Se devo essere onesto, di queste nuove stagioni non riesco a sopportare soltanto il Natale con 40 gradi. Cioè più di vent’anni fa ricordo che indossavo maglioncini con le renne disegnate ed era bello assai mangiare tanto senza sudare e stare a casa sorseggiando una cioccolata calda. Ed invece ora con questo caldo assurdo abbiamo dovuto prima di tutto rivoluzionare il menù del cenone (nonna, per fortuna ora non sei più qui). I maglioncini sono stati bruciati e hanno lasciato il posto a magliettine sottilissime. E non si festeggia più a casa bensì in una specie di locali superclimatizzati che prima erano bunker antiatomico inutilizzati perché le guerre sono passate di moda visto che le mezze stagioni non esistono più.

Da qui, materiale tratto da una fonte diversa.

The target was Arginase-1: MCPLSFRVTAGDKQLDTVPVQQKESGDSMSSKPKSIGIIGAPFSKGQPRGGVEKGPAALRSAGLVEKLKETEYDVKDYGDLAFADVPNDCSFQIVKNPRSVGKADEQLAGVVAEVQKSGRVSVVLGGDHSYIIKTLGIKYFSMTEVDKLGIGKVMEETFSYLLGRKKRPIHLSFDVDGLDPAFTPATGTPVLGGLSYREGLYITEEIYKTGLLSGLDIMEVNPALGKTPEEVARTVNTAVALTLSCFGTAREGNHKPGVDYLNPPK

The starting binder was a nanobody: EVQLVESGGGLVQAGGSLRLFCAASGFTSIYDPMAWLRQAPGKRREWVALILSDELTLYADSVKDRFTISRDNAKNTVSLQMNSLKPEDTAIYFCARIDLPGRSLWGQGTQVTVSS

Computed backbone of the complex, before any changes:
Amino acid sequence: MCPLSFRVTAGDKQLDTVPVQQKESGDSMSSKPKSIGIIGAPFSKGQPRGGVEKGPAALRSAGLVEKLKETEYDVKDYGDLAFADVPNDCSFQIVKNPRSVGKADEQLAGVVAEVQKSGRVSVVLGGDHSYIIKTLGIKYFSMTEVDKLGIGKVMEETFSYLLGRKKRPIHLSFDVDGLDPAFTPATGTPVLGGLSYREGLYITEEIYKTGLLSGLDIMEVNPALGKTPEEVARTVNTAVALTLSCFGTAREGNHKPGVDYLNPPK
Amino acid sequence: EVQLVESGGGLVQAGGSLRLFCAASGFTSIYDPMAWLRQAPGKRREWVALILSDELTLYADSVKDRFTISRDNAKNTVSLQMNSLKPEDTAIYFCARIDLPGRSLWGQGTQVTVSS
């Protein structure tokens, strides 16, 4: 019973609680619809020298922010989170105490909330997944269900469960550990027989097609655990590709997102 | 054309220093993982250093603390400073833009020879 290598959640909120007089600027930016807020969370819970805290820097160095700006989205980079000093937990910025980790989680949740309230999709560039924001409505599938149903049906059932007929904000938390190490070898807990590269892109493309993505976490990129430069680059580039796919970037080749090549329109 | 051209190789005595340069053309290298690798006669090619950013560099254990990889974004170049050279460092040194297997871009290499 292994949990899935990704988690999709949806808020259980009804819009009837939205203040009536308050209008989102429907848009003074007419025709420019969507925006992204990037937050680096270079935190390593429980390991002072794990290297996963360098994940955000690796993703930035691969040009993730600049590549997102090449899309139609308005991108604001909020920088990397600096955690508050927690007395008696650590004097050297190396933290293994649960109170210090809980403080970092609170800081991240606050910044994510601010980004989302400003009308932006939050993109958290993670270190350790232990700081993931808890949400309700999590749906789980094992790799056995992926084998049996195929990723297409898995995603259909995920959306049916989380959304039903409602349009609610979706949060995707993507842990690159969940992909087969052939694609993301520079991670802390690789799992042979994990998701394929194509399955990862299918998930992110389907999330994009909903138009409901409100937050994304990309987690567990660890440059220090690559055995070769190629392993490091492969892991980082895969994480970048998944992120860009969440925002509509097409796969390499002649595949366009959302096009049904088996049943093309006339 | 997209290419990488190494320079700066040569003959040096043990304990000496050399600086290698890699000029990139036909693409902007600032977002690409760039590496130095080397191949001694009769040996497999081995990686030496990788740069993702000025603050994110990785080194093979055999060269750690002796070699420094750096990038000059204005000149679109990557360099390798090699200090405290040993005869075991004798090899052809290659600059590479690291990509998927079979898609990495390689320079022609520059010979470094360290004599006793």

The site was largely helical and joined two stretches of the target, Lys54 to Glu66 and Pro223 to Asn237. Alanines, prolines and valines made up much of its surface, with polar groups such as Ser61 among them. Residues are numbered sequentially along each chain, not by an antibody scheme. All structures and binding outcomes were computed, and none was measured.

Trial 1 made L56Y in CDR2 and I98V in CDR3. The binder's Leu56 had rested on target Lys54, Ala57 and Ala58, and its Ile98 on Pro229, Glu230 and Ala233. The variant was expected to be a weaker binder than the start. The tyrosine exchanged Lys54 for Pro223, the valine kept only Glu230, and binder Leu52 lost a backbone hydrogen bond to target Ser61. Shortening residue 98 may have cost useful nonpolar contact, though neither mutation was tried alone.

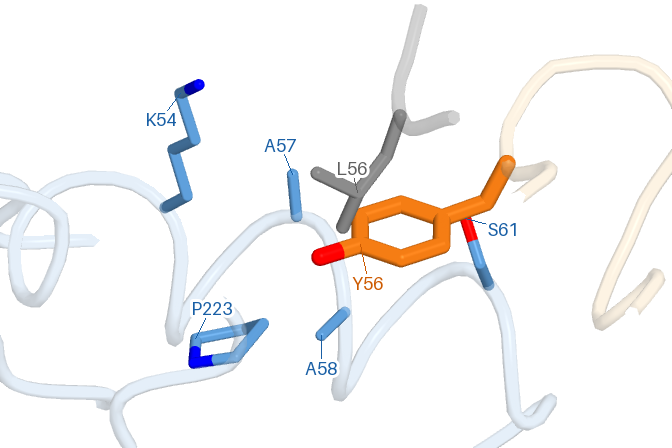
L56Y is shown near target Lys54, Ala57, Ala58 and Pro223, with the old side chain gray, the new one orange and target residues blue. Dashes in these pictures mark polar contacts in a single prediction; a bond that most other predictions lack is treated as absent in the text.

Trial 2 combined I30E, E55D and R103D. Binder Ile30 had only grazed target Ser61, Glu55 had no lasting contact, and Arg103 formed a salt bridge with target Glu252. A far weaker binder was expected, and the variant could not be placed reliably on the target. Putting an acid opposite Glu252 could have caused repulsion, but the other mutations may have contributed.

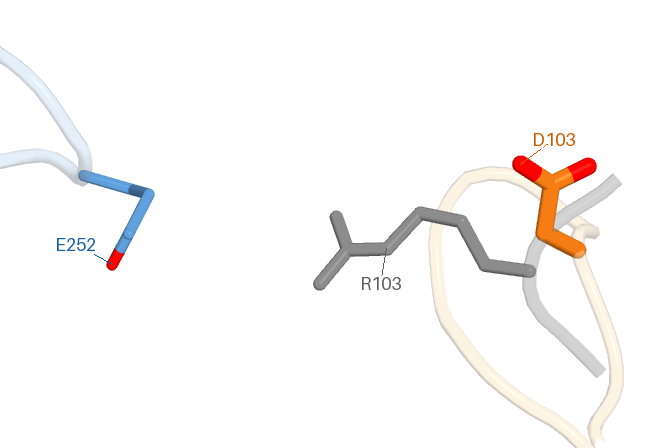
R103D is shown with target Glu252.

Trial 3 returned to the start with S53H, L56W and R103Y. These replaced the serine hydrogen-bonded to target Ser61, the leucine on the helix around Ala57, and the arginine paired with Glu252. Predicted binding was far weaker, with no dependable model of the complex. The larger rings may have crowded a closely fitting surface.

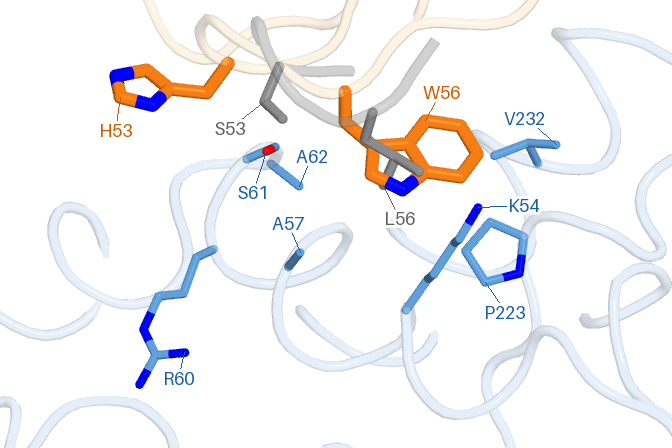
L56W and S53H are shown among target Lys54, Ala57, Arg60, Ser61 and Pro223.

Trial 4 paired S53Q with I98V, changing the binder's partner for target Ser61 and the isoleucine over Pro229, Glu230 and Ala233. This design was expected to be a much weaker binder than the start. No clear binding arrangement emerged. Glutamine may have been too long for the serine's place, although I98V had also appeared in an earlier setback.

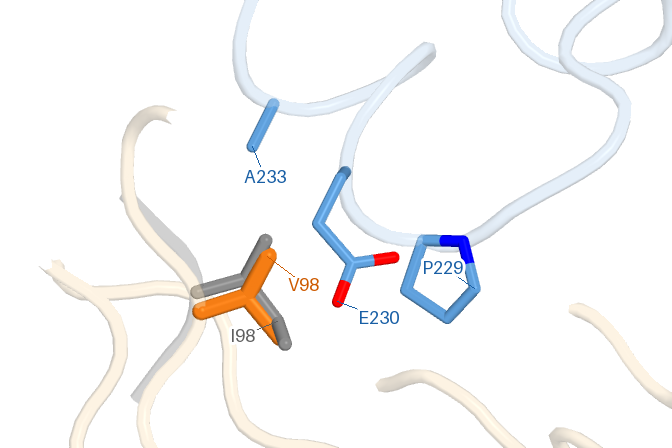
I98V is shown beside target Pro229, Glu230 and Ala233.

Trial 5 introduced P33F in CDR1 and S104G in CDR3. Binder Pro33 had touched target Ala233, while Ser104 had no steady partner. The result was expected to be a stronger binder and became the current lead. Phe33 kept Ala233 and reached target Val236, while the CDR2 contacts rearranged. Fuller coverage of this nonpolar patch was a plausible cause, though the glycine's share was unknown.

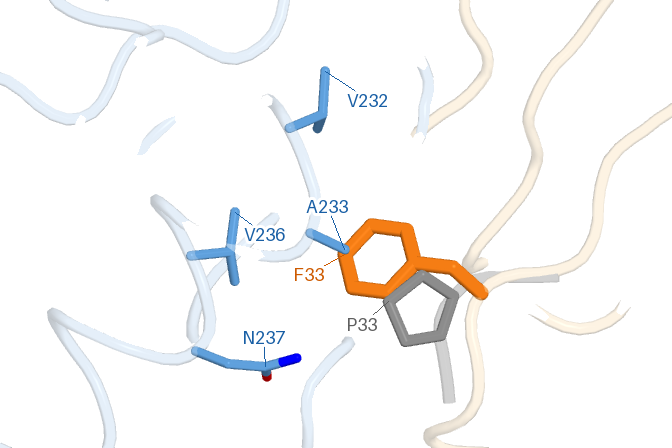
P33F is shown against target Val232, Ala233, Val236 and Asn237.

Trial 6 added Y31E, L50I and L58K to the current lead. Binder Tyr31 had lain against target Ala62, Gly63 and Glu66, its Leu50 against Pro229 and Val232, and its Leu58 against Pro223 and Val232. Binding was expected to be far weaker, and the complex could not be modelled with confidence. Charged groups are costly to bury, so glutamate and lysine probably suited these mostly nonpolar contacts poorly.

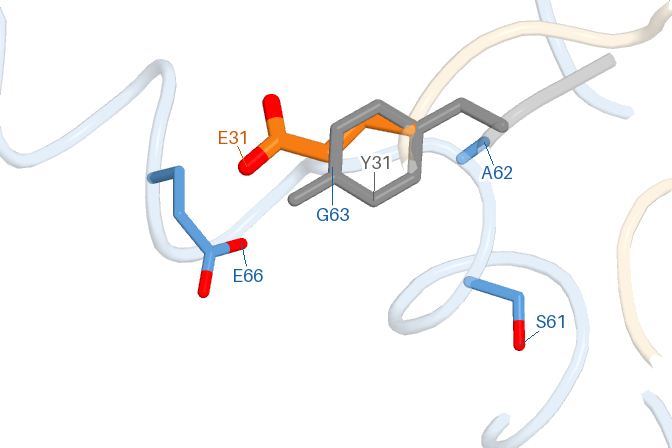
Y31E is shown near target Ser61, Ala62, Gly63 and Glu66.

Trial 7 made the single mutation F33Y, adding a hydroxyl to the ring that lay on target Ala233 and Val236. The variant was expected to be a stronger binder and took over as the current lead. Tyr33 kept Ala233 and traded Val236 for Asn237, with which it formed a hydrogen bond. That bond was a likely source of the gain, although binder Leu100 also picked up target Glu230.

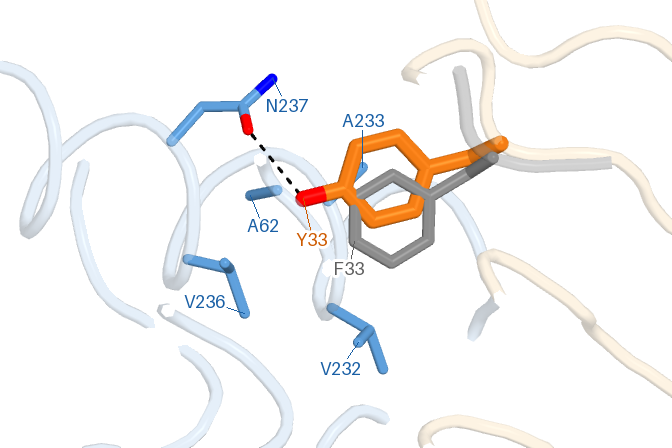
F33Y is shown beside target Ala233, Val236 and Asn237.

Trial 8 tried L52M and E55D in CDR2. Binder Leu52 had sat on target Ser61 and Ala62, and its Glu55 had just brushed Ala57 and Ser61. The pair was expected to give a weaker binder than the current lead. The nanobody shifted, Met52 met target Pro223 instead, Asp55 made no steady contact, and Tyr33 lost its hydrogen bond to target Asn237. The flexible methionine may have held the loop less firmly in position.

Ora che ci penso bene, mi rattrista non vedere più tanti animali che prima mi facevano sorridere. E mi immalinconisce anche aver dovuto rinunciare a scrivere una poesia nei Paesi nordici come i Kings of Convenience. Ma va bene così: alla fine piove soltanto due o tre volte l’anno e se sopravvivi è sempre estate.